Оборотень упрямо шагал по лесу, ломал преграждавшие дорогу трухлявые высокие пни, покрытые похожим на ржавчину налётом, обходил ещё стоящие деревья, залитые коричневыми потёками или особо густо усеянные похожими на лошадиные копыта трутовиками. Но чем дальше, тем больше ему казалось, что они только глубже забирались в трущобы. А ещё, ему уже давно чудился чей-то нудный голосок. Он прислушался.
– Со сторожой полаюся, по кругу покатаюся… полаюся, по кругу покатаюся… Хорошо, весело…
Оборотень резко обернулся – никого, кроме венедов.
– … покатаюся, со сторожой полаюся…
Он передёрнул плечами, уж больно недобрая догадка пришла ему на ум:
– Навья?
В ответ раздался тихий, с придыханием, довольный смех.
– Со сторожой полаюся, по кругу покатаюся. Хорошо, весело… – снова завёл голос.
Насколько может быть опасна навья, Оборотень знал, но и терпеть наездницу не собирался:
– Я те покатаюсь! – разозлился он. – Я те так покатаюсь, что век помнить будешь! Ей, Святомор!
– Чего?
– Ты в ведьмачье кольцо не наступал, давай-ка, теперь ты поведёшь.
– Так я леса не знаю.
– Ну и ладно. Веди в самую глушь. Пока кикимору не найдём, отсюда всё одно не выбраться.
– В глушь? Это я могу! – согласился Святомор, гордо поправляя меч. – Это я быстро. Ахнуть не успеете, как заведу! – он рванулся напролом, нещадно давя усохшие порховки, испускающие тучи коричневой пыли, оседавшей на его едва очистившиеся от глины сапоги.
– Да мы не торопимся. – Буркнул Карислав, но за Святомором пошёл, отмахиваясь от противных фиолетовых волосков и жгутиков, спускающихся с ещё не упавших деревьев и по молодецки круша совсем уже прогнившие, в жёлтых кожистых кружевах, мхе и сочно-рыжих семейках балбошкиных шапок стволы.
Ещё не стемнело, а они уже попали в самую сердцевину гнилого леса.

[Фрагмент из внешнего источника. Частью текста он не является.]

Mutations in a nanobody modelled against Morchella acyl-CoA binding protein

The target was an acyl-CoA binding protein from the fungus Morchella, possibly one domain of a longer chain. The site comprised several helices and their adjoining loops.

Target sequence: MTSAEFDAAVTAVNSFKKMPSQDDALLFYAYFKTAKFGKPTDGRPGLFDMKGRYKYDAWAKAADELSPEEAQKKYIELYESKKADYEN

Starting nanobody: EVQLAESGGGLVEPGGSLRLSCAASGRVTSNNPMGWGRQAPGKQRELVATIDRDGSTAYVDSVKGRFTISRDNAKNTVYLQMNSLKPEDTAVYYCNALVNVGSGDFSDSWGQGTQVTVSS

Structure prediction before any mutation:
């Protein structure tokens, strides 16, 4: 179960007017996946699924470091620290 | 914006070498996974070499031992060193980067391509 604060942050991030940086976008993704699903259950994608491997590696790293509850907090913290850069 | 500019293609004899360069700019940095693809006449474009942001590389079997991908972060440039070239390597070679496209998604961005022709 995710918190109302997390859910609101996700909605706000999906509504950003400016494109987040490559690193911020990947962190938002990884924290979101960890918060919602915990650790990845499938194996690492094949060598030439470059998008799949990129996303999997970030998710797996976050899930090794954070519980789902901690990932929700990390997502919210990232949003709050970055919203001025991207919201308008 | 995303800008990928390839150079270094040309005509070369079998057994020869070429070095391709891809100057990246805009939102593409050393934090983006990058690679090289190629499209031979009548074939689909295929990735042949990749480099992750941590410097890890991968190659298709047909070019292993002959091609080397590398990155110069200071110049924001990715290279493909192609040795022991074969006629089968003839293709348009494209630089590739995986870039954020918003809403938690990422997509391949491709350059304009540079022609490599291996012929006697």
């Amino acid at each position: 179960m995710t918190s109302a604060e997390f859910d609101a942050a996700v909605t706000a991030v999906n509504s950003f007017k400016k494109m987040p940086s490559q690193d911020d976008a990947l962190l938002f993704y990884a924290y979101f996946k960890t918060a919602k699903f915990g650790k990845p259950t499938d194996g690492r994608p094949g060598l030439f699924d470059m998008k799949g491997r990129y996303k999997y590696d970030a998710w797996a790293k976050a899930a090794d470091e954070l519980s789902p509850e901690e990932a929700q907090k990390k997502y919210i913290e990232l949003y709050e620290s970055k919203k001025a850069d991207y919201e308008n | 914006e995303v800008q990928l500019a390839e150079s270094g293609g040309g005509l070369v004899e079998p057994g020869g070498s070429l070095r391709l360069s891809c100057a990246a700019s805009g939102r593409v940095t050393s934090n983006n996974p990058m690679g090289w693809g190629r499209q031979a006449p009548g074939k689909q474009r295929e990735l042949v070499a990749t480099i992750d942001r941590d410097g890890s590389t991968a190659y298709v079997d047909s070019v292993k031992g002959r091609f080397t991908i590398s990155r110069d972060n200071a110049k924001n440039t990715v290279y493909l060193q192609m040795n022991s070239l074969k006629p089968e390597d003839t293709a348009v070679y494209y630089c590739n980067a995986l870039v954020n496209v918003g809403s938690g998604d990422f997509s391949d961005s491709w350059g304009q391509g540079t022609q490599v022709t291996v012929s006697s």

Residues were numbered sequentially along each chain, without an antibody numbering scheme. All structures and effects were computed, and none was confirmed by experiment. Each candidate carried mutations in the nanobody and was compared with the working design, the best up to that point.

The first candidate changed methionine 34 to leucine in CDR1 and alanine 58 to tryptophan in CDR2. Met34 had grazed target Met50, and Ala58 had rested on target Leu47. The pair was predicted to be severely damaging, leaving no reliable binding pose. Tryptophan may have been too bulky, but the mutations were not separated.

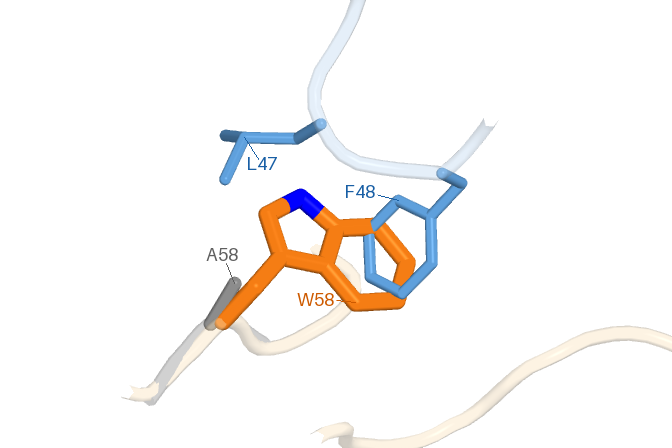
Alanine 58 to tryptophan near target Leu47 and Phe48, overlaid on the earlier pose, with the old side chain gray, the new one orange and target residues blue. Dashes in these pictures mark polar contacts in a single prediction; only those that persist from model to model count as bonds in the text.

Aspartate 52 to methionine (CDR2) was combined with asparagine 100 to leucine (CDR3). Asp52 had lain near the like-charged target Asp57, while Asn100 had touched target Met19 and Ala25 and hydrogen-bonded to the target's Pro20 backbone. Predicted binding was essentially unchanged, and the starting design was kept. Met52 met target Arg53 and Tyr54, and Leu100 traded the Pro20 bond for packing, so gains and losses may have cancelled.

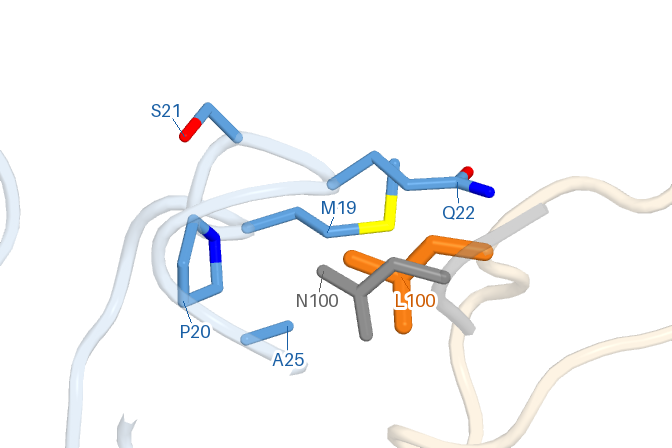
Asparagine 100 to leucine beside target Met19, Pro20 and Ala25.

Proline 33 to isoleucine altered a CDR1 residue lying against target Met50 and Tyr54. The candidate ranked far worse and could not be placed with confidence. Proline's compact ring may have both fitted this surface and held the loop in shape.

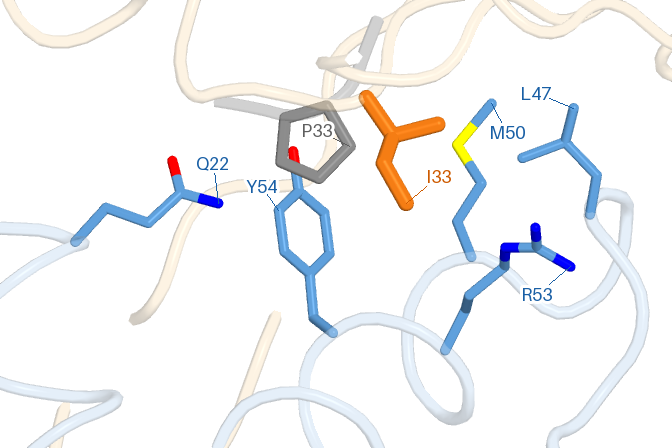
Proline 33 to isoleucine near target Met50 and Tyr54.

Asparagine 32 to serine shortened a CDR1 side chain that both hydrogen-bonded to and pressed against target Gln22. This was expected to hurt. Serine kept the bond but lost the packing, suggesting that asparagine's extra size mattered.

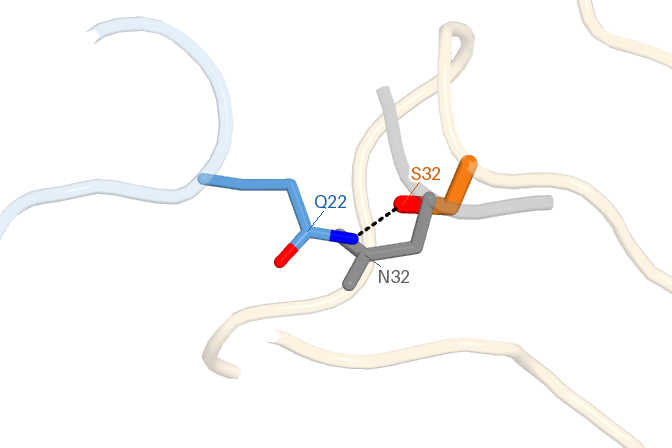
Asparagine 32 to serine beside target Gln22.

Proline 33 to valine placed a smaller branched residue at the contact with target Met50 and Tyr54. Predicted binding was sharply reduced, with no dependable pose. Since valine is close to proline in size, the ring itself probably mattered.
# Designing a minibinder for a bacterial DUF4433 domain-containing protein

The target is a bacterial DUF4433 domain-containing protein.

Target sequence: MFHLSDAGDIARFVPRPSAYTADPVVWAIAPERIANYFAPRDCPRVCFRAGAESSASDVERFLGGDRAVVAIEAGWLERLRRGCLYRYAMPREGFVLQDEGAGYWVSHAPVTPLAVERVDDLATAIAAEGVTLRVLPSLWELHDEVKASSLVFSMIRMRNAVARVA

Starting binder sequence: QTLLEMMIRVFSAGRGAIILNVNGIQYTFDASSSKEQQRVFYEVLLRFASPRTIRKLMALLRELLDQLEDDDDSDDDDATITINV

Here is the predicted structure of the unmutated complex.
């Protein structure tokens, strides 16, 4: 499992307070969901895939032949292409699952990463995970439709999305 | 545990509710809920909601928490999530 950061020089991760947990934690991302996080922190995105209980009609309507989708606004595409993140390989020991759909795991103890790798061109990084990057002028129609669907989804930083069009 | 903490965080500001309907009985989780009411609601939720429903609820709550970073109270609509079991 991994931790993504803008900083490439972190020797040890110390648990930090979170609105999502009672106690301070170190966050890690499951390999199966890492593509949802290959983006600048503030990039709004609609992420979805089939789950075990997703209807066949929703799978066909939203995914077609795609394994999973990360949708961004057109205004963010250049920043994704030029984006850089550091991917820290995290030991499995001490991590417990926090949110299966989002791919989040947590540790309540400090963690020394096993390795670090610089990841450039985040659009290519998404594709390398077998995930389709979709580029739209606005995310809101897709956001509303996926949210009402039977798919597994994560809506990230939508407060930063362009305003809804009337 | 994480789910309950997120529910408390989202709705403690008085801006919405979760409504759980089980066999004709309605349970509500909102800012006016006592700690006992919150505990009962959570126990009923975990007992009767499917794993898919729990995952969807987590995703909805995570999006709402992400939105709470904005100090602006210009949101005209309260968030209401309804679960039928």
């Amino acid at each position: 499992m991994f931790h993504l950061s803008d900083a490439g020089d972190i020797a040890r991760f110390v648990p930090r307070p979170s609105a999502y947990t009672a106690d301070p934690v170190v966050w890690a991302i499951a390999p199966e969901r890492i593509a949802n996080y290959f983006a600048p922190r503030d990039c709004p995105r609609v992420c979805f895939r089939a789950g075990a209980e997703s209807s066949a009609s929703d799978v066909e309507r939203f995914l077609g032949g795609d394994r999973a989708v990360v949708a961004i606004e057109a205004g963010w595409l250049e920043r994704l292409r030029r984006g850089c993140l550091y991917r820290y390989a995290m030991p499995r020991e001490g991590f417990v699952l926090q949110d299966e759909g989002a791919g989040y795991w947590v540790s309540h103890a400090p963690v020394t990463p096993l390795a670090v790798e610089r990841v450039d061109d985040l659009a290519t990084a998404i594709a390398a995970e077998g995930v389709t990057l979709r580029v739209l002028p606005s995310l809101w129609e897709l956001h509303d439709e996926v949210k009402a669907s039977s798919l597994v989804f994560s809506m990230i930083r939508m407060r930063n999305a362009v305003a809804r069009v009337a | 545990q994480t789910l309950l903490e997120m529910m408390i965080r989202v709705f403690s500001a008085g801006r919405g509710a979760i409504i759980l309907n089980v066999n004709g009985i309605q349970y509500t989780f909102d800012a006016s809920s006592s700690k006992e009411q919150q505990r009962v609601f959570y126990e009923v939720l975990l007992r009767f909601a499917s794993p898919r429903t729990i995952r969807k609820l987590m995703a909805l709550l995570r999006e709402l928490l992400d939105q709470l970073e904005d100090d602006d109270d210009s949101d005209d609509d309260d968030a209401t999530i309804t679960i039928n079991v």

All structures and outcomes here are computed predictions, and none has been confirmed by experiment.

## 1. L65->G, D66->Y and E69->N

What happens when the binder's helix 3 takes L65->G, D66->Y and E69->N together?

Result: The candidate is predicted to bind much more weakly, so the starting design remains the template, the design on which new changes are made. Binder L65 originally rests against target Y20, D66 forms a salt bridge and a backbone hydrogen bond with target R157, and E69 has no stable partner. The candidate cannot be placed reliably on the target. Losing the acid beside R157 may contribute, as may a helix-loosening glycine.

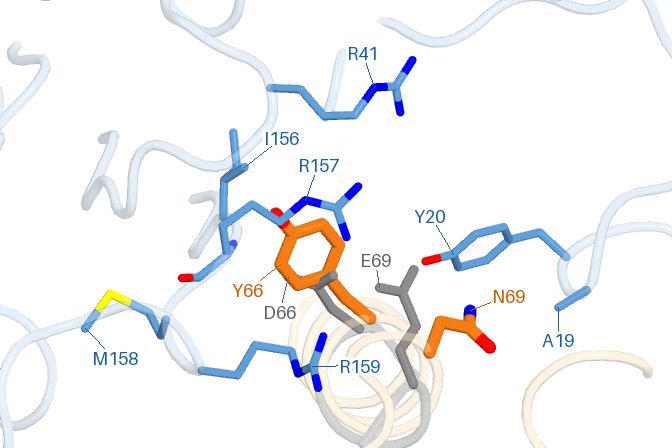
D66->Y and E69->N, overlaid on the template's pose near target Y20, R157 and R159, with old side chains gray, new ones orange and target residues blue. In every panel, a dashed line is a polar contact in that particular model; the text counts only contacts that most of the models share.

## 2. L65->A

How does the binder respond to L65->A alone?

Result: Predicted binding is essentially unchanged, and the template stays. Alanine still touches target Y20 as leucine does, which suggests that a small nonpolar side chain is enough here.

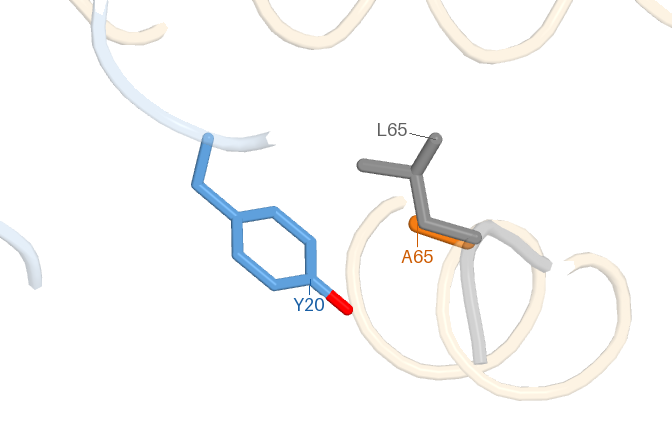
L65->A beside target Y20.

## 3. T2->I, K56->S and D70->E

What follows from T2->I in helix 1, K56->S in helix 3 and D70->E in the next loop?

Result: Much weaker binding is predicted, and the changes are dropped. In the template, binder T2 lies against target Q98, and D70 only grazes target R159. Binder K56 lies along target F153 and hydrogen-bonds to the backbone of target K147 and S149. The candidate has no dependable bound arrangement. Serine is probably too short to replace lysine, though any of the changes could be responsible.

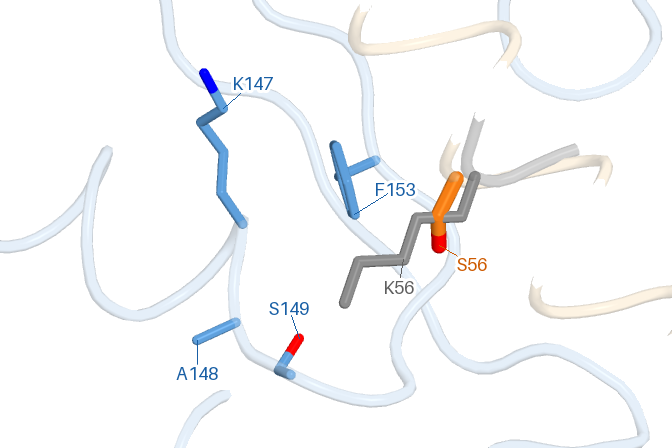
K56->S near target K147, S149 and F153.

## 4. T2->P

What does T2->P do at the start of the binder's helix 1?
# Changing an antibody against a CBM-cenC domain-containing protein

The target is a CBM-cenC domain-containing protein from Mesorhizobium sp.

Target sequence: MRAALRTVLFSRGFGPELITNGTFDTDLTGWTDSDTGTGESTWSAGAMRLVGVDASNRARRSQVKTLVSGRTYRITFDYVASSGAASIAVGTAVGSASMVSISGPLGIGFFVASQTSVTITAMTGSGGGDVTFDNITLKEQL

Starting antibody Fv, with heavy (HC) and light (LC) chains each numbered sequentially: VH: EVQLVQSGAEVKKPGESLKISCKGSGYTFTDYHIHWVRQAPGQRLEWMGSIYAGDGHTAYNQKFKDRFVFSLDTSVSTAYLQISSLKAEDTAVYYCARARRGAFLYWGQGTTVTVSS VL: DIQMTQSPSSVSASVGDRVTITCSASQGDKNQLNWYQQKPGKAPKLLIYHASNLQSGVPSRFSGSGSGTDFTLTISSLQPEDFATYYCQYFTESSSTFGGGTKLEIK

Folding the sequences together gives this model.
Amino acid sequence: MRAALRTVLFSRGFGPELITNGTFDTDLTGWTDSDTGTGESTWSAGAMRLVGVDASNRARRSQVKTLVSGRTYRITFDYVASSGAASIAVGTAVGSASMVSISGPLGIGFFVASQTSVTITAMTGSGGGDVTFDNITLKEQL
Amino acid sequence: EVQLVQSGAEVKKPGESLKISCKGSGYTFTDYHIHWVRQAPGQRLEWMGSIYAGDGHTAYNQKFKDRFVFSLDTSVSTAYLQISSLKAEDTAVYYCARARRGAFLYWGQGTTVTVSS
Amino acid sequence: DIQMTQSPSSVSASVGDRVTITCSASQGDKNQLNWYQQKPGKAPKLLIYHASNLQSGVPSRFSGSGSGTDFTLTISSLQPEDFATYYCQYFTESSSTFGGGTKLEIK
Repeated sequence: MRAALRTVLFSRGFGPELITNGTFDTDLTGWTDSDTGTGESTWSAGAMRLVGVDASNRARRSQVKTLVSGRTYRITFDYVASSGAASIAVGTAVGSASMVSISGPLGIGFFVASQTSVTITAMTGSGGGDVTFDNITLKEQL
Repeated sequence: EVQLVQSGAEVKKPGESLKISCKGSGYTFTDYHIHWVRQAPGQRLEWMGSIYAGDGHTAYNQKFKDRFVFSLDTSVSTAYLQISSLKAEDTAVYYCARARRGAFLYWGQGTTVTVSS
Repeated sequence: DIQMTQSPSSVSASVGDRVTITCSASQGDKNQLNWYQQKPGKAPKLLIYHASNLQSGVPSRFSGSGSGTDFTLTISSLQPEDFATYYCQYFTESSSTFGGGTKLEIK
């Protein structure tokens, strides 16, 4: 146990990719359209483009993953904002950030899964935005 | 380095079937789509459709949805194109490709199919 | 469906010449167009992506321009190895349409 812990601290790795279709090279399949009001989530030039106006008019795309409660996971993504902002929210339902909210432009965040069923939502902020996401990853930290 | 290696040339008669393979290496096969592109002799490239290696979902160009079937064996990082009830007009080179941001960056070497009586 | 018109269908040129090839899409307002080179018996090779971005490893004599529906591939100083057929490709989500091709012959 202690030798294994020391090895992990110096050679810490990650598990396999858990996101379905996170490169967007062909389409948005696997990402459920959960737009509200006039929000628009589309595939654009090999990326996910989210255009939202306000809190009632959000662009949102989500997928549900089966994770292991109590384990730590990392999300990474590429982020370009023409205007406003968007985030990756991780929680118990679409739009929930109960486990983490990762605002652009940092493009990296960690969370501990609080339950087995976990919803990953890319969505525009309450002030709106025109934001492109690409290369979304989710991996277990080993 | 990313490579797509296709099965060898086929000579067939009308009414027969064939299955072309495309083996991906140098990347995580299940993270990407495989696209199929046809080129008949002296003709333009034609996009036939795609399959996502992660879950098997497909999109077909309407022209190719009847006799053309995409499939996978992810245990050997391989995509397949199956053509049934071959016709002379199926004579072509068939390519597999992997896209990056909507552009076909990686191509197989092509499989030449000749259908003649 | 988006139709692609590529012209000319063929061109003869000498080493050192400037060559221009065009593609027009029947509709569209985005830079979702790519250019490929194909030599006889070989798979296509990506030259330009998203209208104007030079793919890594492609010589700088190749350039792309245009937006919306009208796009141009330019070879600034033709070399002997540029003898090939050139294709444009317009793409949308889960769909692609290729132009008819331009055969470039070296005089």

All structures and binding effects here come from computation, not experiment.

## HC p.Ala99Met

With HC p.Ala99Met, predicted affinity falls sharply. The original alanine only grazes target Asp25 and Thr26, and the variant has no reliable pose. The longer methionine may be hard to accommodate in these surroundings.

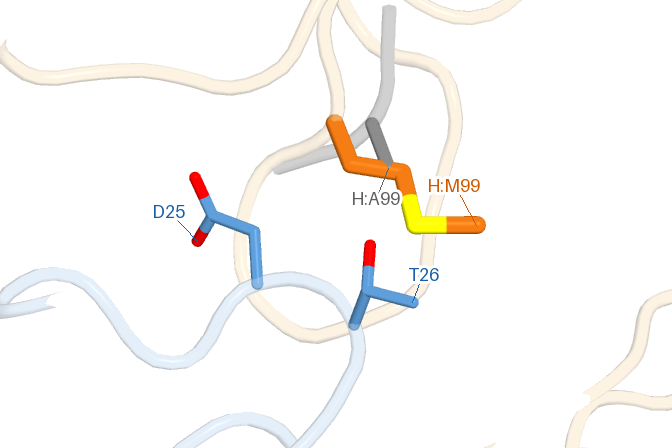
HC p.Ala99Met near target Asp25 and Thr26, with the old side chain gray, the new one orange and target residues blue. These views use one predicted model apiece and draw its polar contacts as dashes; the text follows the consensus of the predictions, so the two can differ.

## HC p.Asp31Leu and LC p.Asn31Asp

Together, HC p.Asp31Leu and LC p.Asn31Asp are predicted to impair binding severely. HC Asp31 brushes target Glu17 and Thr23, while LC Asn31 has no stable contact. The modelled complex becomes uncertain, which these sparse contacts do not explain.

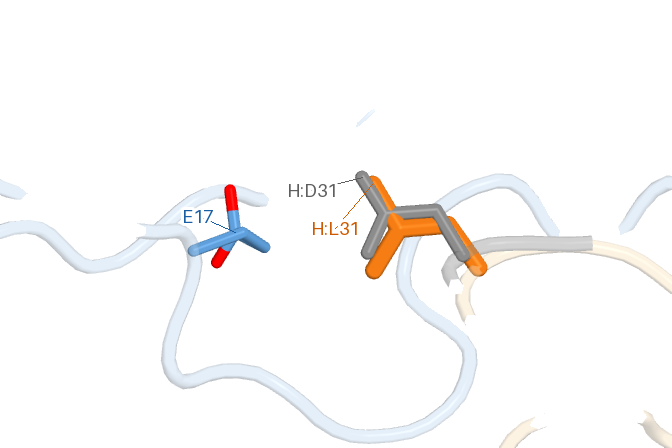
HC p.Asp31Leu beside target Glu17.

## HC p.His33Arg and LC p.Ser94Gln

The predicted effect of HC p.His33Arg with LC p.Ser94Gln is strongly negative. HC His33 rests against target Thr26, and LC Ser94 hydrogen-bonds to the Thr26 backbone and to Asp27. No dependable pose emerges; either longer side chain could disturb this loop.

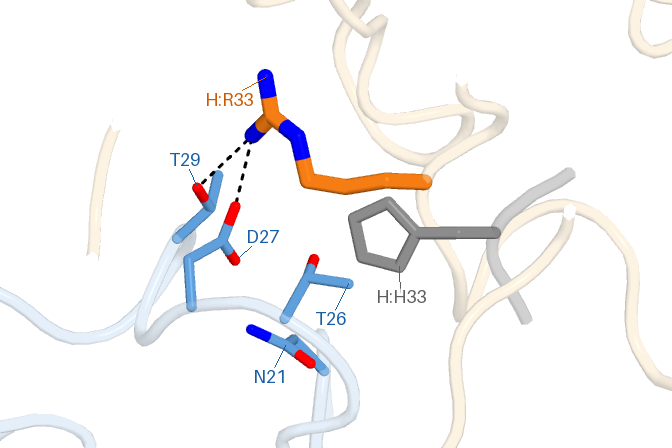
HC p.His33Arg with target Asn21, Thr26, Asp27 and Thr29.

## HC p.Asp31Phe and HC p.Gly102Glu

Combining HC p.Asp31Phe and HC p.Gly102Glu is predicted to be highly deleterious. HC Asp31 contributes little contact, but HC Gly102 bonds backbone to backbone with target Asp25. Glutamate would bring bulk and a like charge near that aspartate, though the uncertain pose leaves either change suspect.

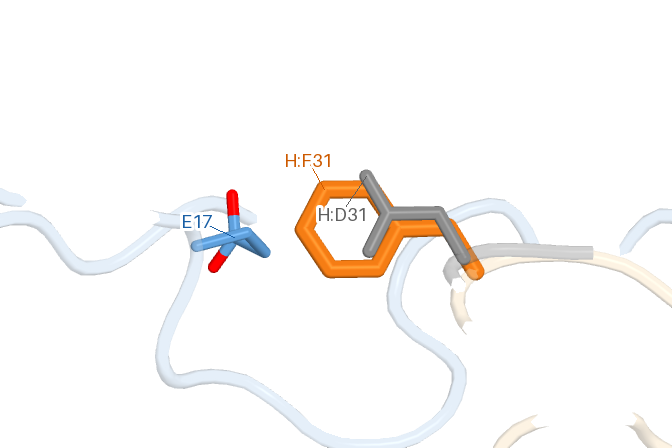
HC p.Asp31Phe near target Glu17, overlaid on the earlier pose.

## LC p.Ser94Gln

Здесь упавшие колоды были надёжно укутаны мхом и превратились в вместилища тёмной трухи, в которую попеременно кто-то проваливался, обманувшись на твёрдое с виду дерево. Здесь было царство грибов всех форм, видов, цветов и оттенков. Семейные росли целыми гущами, родами, одиночки виднелись в самых неожиданных местах. Повсюду красовались жёлтые, красные, оранжевые мухоморы, из мха торчали «мавкины руки» – маленькие, ярко-жёлтые, словно молящие о чём-то. На пнях теснились бокальчики, кубки, заглянув в которые можно было увидеть семена, похожие на мизерные золотые монетки. Негниючники сменялись ломкими навозниками, вот, на дереве, на тонкой ножке болталась чья-то киноварная шляпка.